U.S. District Judge Julia Kobick issued an injunction against the new policy in June. The Biden appointee in Massachusetts wrote that the plaintiffs showed “uncontroverted evidence of the harms that transgender and non-binary people face if they are required to use passports bearing sex designations aligning with their sex assigned at birth rather than their gender identity.” The judge wrote that “transgender people with gender-discordant identity documents have an elevated risk of encountering problems with airport security and experiencing harassment or violence when traveling, particularly to countries that criminalize transgender expression.”
An appellate panel rejected the administration’s request to lift Kobick’s order. The panel of Biden appointees reasoned that the plaintiffs “will suffer a variety of immediate and irreparable harms” if the policy is enforced.
U.S. Solicitor General John Sauer took an urgent appeal to the Supreme Court, seeking to lift the injunction while the litigation proceeds.
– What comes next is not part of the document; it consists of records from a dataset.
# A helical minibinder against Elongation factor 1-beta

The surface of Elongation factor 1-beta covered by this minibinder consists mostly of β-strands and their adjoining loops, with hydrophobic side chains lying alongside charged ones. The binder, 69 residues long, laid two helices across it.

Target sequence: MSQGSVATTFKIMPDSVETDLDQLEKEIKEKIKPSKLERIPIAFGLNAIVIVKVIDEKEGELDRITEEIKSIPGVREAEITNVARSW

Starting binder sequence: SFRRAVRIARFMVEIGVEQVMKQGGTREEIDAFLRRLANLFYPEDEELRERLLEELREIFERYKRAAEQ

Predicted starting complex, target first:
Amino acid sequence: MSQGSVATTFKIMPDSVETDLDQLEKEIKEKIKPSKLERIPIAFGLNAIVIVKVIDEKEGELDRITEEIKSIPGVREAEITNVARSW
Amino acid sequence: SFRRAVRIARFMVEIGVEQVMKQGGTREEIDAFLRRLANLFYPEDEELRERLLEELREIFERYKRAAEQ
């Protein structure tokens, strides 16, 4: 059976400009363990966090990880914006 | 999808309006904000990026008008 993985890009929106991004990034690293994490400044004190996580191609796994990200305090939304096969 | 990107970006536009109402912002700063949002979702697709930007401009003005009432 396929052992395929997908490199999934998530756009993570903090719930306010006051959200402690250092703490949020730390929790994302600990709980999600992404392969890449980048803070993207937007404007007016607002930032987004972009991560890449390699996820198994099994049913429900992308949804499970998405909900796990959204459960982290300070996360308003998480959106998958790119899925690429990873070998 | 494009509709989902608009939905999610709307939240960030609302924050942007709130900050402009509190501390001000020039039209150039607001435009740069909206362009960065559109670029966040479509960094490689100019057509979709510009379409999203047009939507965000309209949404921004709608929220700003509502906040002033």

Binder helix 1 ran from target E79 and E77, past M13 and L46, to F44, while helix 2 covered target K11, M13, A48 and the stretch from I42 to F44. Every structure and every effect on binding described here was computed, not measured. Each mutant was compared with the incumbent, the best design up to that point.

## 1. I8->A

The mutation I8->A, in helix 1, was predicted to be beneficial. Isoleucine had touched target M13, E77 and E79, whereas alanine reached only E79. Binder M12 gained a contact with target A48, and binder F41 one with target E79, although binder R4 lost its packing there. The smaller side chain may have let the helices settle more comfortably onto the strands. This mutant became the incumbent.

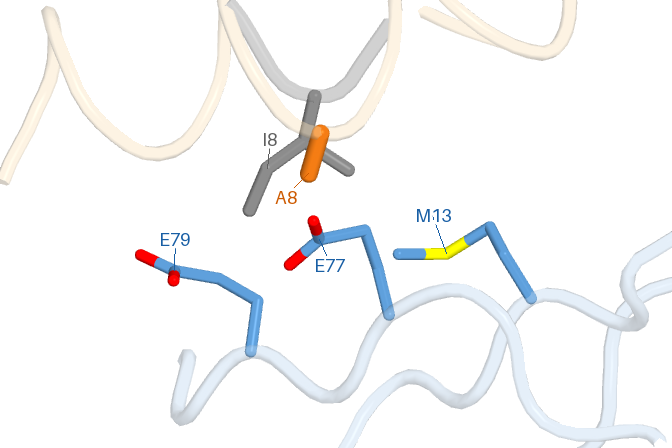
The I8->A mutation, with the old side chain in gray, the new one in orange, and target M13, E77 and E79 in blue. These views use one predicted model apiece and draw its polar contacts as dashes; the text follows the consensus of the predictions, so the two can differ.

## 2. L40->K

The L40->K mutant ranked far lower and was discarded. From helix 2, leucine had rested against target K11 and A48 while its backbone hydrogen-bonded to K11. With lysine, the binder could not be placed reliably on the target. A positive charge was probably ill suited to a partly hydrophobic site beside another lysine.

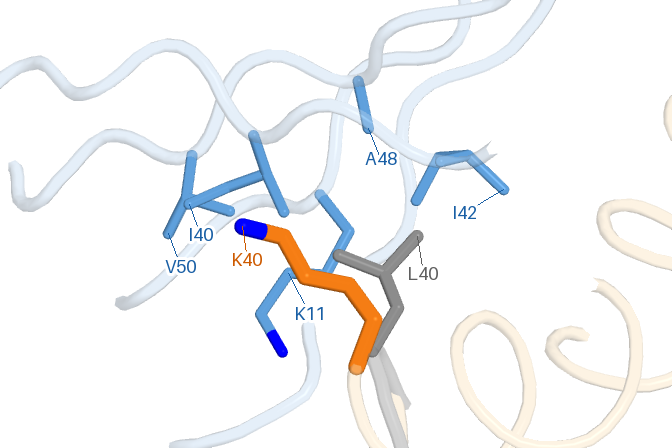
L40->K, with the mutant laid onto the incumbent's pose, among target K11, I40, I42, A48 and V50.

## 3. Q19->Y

He wrote that there’s “no basis in law or logic” for the lower court order that “injures the United States by compelling it to speak to foreign governments in contravention of both the President’s foreign policy and scientific reality.”
Opposing the administration, the plaintiffs told the high court that they were only seeking “the same thing millions of Americans take for granted: passports that allow them to travel without fear of misidentification, harassment, or violence.” They said the administration’s preferred policy deprives them “of a usable identification document and the ability to travel safely.”